Viewpoint: Scrap the market approach to healthcare, says Dr Kailash Chand

Building on the founding principles of the NHS can help sustain the health service in the face of rising pressure from an ageing population, argues BMA deputy chairman Dr Kailash Chand, writing in a personal capacity for GPonline.

Dr Kailash Chand: opposes market-based NHS
Dr Kailash Chand: opposes market-based NHS

NHS England medical director Sir Bruce Keogh told The Guardian this morning: ‘If the NHS continues to function as it does now, it’s going to really struggle to cope because the model of delivery and service that we have at the moment is not fit for the future.’

Who can disagree with him? I have huge respect and admiration for Sir Bruce. He has consistently challenged politicians to develop policies that ‘unleash rather than constrain’ the intellectual capital of the NHS’s 1.4m staff.

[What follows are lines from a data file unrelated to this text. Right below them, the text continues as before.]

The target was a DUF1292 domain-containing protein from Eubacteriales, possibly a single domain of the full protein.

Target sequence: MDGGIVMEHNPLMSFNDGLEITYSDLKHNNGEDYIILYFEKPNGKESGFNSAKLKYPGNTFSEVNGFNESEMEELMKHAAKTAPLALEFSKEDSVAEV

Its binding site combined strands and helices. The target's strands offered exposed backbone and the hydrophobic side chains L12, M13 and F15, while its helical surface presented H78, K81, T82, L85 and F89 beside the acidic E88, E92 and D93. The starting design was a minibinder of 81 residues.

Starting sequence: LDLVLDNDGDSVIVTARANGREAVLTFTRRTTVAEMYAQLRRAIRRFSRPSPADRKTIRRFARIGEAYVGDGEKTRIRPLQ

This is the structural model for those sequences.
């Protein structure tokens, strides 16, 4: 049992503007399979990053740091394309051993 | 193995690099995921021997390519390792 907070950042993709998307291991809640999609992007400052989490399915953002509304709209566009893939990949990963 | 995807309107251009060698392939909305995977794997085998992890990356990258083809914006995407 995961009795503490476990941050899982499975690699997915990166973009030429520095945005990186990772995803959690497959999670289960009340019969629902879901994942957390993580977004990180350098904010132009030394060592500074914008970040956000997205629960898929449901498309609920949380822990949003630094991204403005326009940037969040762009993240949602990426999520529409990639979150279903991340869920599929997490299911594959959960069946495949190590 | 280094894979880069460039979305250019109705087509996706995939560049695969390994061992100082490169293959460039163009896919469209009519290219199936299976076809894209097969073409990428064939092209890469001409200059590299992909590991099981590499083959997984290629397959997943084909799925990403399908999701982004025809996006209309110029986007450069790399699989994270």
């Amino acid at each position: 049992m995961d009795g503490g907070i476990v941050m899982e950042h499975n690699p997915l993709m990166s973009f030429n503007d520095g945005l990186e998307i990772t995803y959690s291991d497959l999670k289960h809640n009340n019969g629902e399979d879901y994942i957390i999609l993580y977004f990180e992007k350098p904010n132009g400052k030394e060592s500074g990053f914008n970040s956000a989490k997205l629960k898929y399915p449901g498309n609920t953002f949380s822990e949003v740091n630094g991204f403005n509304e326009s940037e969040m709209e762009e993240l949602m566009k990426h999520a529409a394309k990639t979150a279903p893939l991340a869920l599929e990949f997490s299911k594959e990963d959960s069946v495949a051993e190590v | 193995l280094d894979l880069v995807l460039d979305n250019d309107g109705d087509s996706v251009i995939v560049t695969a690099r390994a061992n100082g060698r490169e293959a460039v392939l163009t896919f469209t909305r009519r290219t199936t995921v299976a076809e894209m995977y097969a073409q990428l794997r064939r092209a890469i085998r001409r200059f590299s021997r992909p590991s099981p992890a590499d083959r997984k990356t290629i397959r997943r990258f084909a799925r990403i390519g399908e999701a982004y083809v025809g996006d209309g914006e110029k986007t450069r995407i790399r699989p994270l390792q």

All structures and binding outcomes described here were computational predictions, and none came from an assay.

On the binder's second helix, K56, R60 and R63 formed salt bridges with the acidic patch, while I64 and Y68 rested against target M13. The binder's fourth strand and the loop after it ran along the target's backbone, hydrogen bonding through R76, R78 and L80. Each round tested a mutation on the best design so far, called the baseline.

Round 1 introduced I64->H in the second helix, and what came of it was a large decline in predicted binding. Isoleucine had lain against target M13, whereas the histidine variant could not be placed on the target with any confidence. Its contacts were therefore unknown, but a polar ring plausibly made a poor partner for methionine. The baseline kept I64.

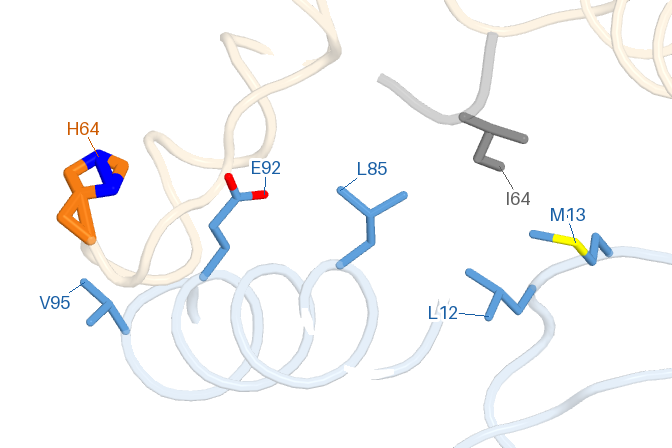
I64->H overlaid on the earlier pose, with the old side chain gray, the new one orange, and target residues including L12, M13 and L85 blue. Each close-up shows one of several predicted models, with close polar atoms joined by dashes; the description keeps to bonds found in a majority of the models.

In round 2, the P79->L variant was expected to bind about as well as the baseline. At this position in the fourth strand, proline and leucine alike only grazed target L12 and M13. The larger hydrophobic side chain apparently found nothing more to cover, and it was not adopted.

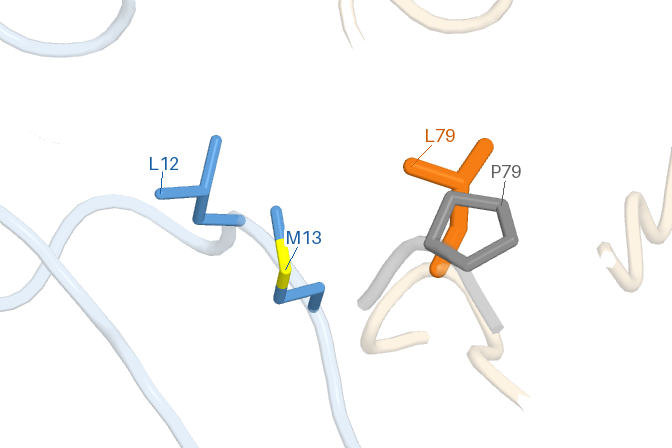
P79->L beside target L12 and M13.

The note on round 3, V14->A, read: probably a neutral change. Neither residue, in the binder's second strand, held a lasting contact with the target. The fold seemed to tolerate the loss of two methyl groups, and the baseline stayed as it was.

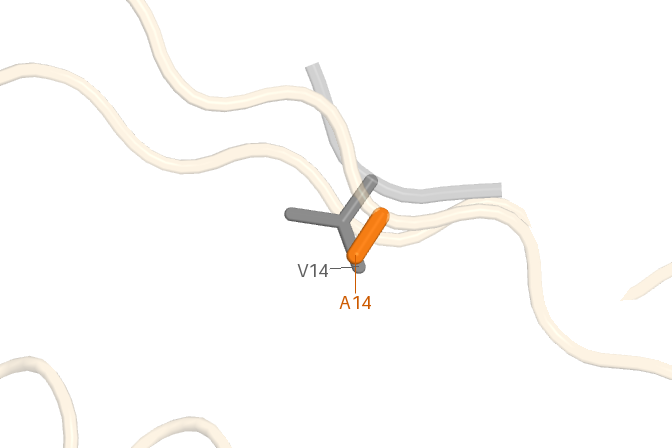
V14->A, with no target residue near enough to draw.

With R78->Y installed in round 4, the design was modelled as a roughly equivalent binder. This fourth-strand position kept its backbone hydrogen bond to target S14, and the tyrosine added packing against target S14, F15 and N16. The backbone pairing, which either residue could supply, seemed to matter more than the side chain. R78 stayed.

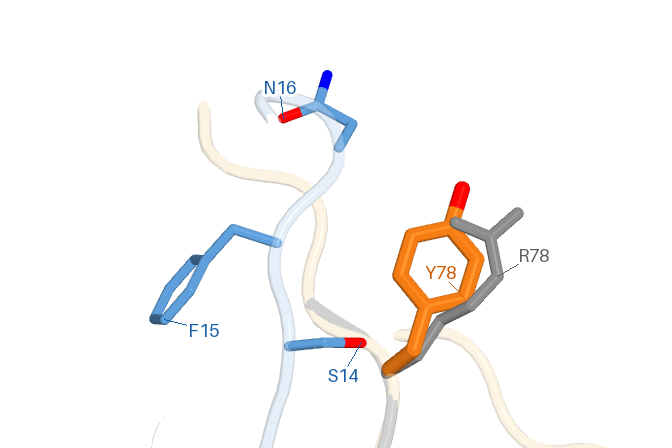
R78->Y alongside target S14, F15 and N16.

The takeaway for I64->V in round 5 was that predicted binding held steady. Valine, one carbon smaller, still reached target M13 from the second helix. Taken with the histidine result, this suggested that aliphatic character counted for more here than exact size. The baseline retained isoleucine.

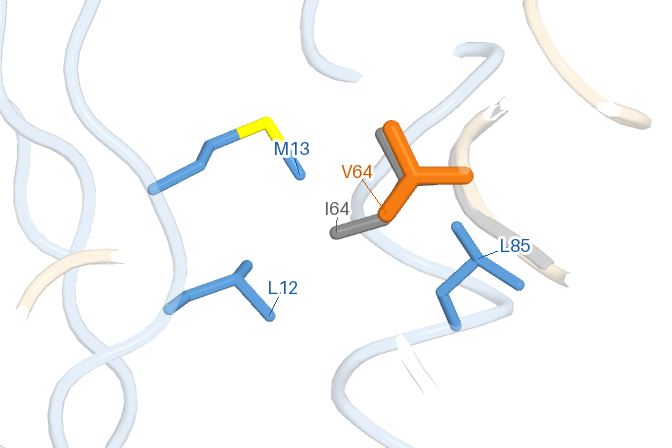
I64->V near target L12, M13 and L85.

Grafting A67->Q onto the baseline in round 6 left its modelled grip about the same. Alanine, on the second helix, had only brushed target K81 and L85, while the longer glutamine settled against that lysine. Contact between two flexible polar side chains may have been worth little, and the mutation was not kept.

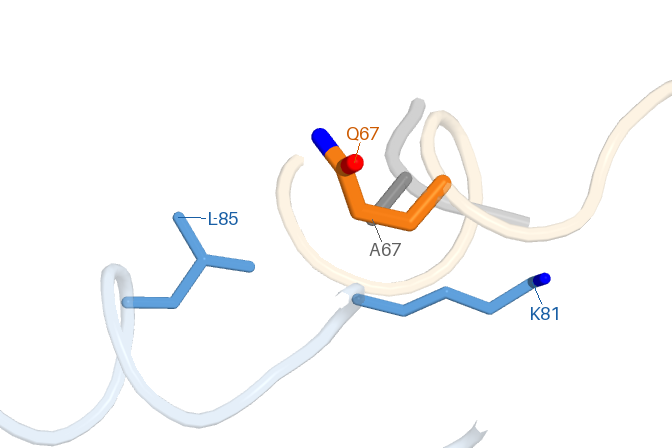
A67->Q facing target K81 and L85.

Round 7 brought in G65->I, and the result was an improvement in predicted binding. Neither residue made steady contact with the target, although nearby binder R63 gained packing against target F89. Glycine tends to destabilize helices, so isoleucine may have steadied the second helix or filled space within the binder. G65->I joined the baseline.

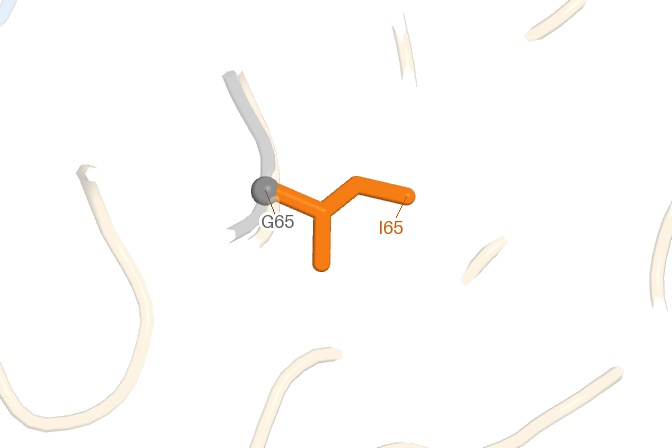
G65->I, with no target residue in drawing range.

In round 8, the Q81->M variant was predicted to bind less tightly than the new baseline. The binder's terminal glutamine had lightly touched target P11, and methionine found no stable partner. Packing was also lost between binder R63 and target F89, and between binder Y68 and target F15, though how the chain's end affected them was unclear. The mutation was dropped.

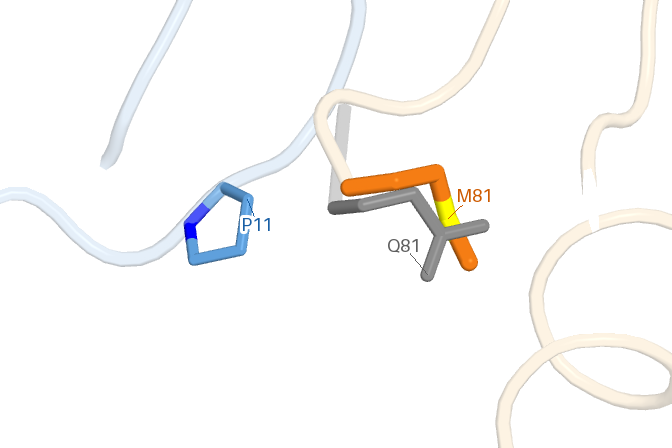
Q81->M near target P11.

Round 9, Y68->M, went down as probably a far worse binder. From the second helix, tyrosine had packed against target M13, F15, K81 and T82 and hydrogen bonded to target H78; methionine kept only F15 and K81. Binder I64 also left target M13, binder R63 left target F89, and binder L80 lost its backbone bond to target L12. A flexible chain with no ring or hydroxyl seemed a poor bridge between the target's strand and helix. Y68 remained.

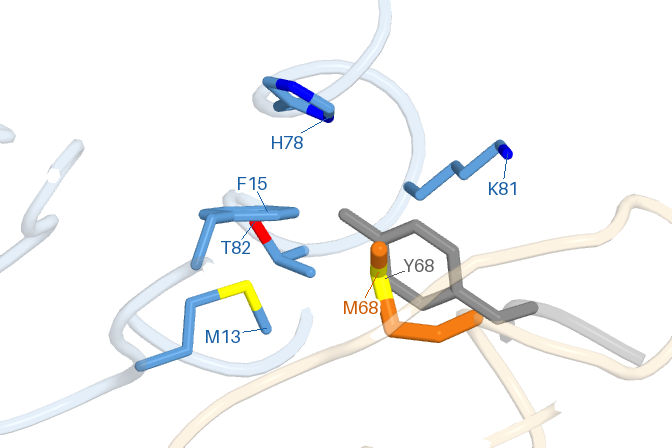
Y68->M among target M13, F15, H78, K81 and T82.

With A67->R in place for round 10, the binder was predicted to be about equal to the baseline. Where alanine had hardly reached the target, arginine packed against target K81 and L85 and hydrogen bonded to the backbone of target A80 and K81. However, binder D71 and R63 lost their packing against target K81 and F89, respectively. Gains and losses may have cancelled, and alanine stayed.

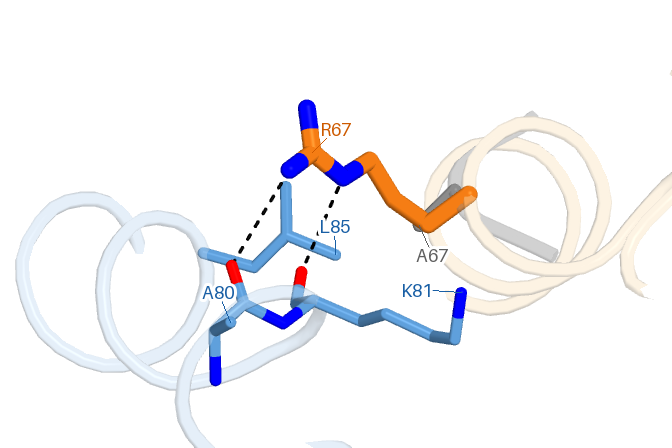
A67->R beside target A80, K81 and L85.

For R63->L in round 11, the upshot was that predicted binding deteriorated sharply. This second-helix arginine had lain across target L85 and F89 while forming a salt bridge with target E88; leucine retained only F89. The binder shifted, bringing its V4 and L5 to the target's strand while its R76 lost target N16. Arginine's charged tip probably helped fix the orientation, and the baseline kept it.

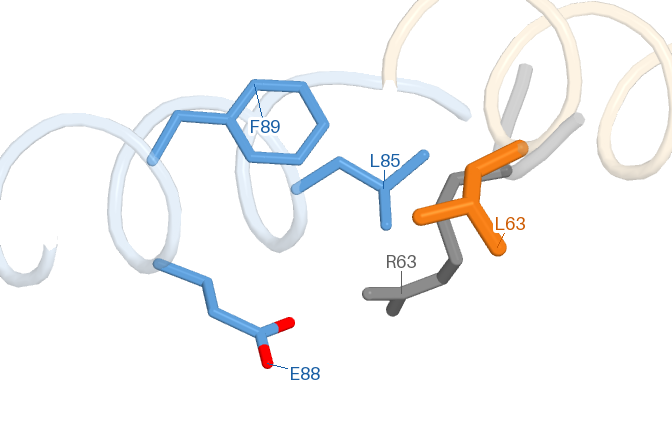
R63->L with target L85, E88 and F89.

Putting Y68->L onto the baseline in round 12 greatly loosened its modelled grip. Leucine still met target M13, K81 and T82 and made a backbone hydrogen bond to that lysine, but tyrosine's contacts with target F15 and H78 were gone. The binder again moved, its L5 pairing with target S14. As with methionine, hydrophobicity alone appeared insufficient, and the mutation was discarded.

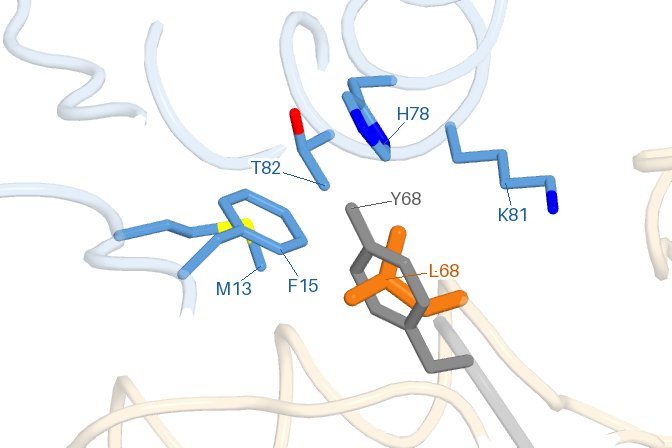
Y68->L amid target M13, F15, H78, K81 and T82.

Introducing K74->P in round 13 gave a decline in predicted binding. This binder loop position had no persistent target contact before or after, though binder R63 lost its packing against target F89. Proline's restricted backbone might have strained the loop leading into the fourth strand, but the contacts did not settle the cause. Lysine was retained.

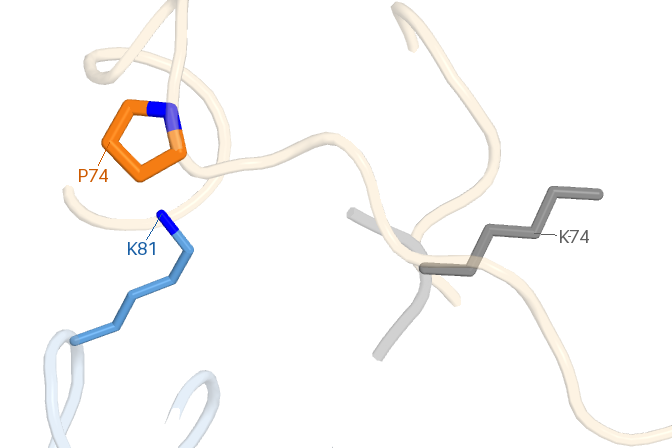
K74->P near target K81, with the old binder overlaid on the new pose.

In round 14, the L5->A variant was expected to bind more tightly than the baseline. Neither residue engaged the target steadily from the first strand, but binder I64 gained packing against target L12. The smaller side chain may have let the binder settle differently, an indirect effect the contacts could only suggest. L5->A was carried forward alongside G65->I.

But the question he needs to address is: who is responsible for this mess? The present administration has asked the health service to save £30bn by 2017 - so much for it finding additional money for the NHS.

Market ethos

The NHS reorganisation is facilitating and encouraging privatisation and outsourcing of care, which wastes money on profits instead of using it all to run the NHS. The creation of a market ethos-led NHS and the corporate philosophy of treating health as a commodity and the patient as a target have resulted in a colossal waste of funds with little real benefit to the patient. There is not a scrap of evidence that the price goes down and efficiency increases when private companies deliver NHS care.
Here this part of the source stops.